PREMIUMColumn
Nico: “Ik deed alsof ik nadacht, dat zien mensen graag als je dichter bent”
Nico Dijkshoorn geeft een lezing in een dorp waar rijm-fundamentalisten woonden, zo ontdekt hij.
Enkele weken geleden las ik voor in een zaaltje. Na afloop, bij de bar, kwam er een vrouw op me af. Ze begon meteen veel te hard tegen me te praten. “Dichter, dichter? Hoezo dichter? Ja, kan je dom gaan staan lachen, maar geef daar nu eens gewoon antwoord op!” Ik zei dat ik dan eerst de vraag moest weten. Inmiddels hadden zich een tiental mensen om ons heen verzameld. Ze keken hoe ik me hier uit ging redden. De vrouw - ze had haar jas al aan en was opgemaakt in oorlogskleuren - deed een stap vooruit, ging vlak voor mij hangen en zei heel hard: “Rijmen!” Het werd nu steeds ongemakkelijker. Daar stond ik, in een buurthuis, ver weg van de bewoonde wereld. Ik was blijkbaar terechtgekomen in een dorp waar rijm-fundamentalisten woonden. Een van de omstanders meende ook een bijdrage te moeten leveren.
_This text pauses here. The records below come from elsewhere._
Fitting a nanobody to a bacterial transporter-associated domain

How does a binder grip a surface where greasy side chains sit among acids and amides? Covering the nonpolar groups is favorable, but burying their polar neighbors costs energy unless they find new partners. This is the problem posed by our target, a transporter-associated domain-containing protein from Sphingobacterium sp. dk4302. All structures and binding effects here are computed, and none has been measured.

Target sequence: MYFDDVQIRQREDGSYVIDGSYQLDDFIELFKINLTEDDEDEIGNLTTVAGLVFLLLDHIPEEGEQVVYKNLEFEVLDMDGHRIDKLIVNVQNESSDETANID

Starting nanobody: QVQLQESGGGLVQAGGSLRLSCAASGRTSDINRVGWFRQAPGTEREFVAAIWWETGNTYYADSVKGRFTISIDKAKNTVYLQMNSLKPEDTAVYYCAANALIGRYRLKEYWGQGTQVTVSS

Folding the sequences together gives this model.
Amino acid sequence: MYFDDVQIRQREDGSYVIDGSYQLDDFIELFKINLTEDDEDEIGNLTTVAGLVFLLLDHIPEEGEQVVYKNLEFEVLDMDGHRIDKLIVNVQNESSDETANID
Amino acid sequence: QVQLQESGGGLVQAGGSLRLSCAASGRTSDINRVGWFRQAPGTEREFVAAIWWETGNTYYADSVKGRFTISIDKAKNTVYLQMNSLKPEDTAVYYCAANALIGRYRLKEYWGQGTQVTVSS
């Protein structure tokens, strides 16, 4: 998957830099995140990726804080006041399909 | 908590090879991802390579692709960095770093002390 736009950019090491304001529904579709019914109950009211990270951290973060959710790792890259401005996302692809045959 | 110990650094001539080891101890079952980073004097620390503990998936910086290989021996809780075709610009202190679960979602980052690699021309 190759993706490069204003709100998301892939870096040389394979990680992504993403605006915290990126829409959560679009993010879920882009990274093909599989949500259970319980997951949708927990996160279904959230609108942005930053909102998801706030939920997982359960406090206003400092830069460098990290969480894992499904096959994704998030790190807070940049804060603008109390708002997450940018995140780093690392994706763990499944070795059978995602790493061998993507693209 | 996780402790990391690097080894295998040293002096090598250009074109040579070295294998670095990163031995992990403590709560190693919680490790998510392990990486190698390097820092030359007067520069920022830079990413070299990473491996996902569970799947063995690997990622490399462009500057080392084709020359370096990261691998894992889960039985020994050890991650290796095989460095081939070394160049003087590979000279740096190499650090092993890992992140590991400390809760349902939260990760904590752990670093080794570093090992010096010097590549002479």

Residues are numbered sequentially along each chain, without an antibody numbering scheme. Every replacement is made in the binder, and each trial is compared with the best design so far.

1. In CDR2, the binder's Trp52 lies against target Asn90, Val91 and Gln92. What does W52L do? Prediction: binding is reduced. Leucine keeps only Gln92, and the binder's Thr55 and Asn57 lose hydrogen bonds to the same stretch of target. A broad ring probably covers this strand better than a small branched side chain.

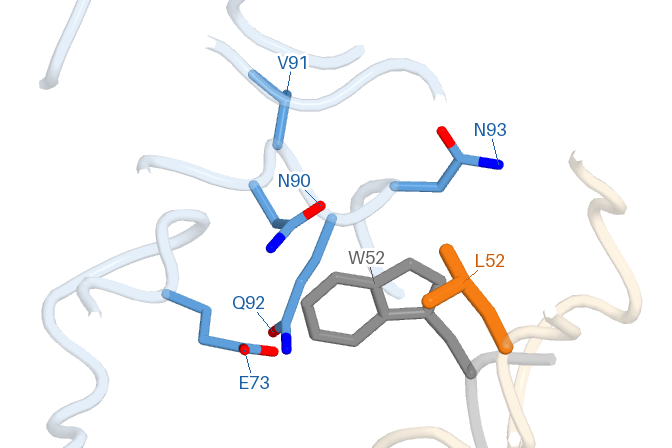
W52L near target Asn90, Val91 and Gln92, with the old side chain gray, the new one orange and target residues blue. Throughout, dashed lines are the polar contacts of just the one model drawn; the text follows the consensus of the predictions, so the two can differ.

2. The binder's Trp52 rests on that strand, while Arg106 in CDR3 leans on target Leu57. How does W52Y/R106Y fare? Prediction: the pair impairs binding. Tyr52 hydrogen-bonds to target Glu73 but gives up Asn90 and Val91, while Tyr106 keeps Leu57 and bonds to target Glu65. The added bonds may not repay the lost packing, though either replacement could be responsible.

Ook hij - een man met het uiterlijk van een natte wasbeer - ging met zijn hoofd vlak voor mij hangen en schreeuwde: “Eindrijm als het niet te veel gevraagd is!”
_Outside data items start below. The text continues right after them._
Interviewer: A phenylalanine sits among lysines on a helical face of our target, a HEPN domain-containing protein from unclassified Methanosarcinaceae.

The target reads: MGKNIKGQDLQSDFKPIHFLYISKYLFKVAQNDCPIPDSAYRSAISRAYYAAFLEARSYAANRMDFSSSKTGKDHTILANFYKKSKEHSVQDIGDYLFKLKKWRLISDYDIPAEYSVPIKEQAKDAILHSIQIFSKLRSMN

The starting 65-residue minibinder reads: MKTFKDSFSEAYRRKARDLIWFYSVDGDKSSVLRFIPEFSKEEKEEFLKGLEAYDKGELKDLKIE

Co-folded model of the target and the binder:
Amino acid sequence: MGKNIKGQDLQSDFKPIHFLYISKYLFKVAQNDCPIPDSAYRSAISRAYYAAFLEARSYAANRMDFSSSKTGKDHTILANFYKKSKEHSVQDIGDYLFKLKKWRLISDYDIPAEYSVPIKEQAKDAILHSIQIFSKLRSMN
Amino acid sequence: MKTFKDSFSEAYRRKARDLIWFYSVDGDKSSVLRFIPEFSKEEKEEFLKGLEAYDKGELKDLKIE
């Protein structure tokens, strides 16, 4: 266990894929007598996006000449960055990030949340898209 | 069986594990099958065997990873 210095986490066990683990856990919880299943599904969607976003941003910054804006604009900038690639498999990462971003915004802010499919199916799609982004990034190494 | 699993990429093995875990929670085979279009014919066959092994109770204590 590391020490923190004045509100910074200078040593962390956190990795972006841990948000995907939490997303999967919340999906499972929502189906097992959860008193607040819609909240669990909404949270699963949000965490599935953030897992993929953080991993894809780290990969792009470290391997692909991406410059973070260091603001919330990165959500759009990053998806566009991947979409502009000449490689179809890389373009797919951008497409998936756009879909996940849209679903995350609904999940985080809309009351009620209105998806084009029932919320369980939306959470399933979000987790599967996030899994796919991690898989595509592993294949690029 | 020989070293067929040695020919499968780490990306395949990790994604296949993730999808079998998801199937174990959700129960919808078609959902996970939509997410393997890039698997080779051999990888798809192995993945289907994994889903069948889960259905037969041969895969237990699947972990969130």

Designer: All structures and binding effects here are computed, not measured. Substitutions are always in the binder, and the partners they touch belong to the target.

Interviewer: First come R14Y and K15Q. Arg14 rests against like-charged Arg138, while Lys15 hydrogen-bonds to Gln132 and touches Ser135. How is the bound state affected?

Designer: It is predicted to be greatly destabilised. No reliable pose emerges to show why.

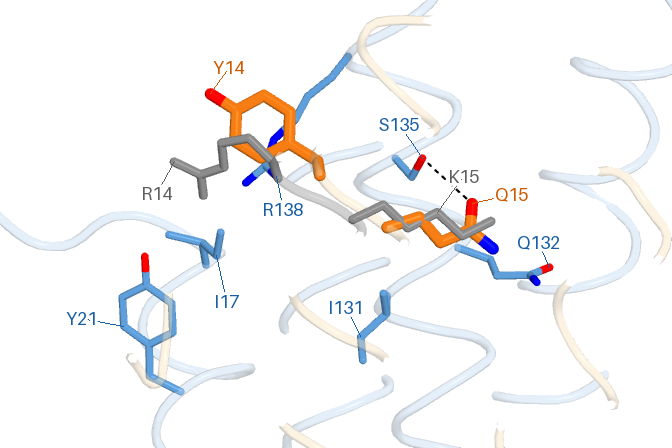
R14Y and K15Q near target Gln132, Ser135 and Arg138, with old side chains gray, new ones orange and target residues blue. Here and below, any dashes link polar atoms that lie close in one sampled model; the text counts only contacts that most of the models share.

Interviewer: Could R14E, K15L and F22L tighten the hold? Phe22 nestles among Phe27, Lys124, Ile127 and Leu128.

Ik begreep allang waarover ze het hadden. Ik was elf jaar lang in het programma De wereld draait door aangekondigd als huisdichter, en nu kwamen die mensen verhaal halen. Ik had het al eerder meegemaakt, deze behoefte aan rijmende woorden, maar zo agressief als hier was het nog nooit geweest. Ik deed alsof ik nadacht. Dat zien mensen graag als je een dichter bent. Vuist tegen het hoofd en dan nadenken over het volgende rijmwoord. Ik keek de man recht aan en zei: “Knip knap knop, hipperdiehappperdiehop.” Dat maakte de sfeer er niet beter op. De vrouw vlak voor mij zei: “O, gaan we leuk doen? Gaan we ons, de liefhebbers van eindrijm, hier een beetje belachelijk staan maken. Je bent een dichter van niets, want je rijmt niet. Zo denk ik erover. Het is luiheid. Wie wil rijmen, moet een beetje zijn best doen.” Ik antwoordde: “Pan, Kan, Jan, Plan, Man, Grotten van Han. Peter, Veter, Thermometer. Kuikentje Wip, Kippetje Kip. Beginnersgeluk, Mind-gefuck.” Dat maakte de vrouw nog kwader. “Dus je kunt het wel, maar doet het niet. Omdat mijnheer op eindrijm neerkijkt. Want meneer is een Dichter. Meneer speelt met taal. Dit boek signeren graag.”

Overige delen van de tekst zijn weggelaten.